2,5 tysiąca interwencji strażaków w weekend. Winowajcą przechodzący nad krajem front burzowy
W czasie weekendu od 19 do 21 sierpnia strażacy przeprowadzili 2,5 tysiąca interwencji związanych z usuwaniem skutków przechodzącego nad krajem frontu burzowego. Najwięcej było ich na terenie województwa dolnośląskiego, gdzie strażacy aż 480 razy wyjeżdżali do akcji.
2022-08-22, 15:43
Na Dolnym Śląsku zarejestrowano również największą sumę opadów - w powiecie dzierżoniowskim wyniosła ona 130 milimetrów na metr kwadratowy. Jest to wartość średniego opadu dla jednego letniego miesiąca. W powiecie ogłoszony został alarm przeciwpowodziowy.

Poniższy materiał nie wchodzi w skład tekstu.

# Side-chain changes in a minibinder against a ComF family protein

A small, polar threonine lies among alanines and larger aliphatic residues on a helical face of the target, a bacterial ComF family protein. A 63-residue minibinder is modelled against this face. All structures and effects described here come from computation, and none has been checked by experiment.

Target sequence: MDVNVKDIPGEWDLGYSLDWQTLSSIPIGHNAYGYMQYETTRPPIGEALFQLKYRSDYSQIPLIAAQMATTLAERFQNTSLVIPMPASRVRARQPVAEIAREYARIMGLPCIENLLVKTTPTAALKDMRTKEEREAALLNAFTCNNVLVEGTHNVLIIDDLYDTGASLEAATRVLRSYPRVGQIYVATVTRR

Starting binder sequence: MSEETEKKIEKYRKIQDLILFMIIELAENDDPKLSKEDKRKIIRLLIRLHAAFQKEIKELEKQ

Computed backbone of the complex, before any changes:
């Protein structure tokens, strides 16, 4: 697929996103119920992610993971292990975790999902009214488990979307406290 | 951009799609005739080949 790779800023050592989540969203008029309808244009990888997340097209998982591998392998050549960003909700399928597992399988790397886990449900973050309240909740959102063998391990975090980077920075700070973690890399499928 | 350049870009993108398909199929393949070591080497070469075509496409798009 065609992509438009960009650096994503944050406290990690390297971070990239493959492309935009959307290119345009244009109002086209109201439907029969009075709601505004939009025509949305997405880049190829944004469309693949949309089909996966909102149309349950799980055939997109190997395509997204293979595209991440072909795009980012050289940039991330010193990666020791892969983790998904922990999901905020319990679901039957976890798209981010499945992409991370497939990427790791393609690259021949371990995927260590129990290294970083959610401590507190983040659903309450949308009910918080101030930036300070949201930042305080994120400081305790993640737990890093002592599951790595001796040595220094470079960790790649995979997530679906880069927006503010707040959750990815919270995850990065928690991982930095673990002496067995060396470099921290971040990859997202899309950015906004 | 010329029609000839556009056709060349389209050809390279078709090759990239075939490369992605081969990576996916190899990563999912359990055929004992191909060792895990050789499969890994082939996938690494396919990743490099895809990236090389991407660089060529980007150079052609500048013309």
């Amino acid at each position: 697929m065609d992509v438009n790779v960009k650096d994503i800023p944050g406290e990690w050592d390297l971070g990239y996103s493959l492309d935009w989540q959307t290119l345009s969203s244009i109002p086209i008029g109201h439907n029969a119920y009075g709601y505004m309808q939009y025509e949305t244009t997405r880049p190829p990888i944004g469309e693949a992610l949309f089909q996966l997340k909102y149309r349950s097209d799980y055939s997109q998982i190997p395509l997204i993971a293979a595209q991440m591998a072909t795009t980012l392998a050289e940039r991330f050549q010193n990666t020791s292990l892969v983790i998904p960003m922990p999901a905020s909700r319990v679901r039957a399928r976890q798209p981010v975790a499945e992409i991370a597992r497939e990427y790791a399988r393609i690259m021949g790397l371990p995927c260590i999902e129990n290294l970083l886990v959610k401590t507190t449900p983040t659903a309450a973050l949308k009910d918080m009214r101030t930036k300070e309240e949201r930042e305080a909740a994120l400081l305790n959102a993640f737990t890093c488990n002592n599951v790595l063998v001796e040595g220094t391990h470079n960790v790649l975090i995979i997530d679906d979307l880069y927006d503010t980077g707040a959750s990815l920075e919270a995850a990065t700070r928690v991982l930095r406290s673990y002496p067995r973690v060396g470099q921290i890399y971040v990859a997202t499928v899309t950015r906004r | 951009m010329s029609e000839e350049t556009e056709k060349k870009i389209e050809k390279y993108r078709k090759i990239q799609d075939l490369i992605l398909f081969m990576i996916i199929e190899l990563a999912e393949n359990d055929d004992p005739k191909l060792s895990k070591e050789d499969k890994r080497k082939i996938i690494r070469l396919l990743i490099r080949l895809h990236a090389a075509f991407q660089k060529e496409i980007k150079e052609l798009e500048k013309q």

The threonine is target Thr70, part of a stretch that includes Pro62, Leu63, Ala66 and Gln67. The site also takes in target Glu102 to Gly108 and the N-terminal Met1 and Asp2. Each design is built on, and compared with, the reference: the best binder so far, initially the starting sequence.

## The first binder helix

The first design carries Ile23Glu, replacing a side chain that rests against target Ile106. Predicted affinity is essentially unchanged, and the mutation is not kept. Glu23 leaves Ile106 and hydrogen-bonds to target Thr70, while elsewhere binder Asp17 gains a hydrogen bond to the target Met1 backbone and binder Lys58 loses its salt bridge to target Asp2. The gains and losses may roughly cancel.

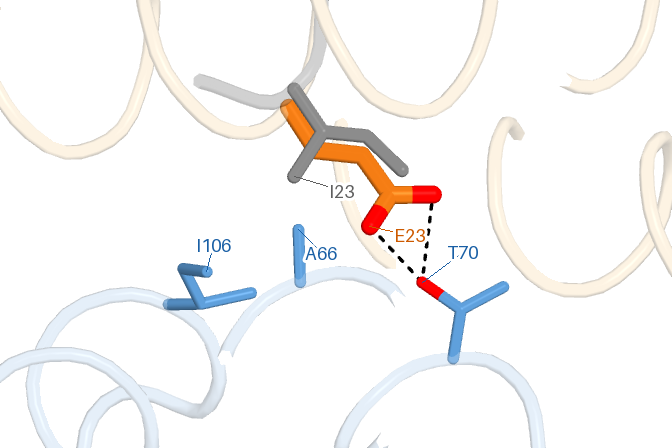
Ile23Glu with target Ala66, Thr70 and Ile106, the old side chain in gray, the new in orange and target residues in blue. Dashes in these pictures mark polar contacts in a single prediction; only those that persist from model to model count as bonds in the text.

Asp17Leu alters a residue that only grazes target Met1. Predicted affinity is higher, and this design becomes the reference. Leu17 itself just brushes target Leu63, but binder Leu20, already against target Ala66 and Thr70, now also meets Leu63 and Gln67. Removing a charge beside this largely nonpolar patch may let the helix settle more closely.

Przechodzący front najwięcej szkód spowodował w południowo-zachodniej części kraju, głównie województwach: śląskim, opolskim i małopolskim. Strażacy interweniowali tam odpowiednio: 415, 367 i 225 razy.
W województwie małopolskim zalany został tunel pod zakopianką w Poroninie, a na Podhalu lokalnie wystąpiły wody z potoków, wskutek czego podtopione zostały budynki gospodarcze i mieszkalne, głównie w gminie Czarny Dunajec - w miejscowościach Ciche i Ratułów. Silny wiatr zrywał też dachy, a przewracające drzewa uszkodziły zaparkowane pojazdy.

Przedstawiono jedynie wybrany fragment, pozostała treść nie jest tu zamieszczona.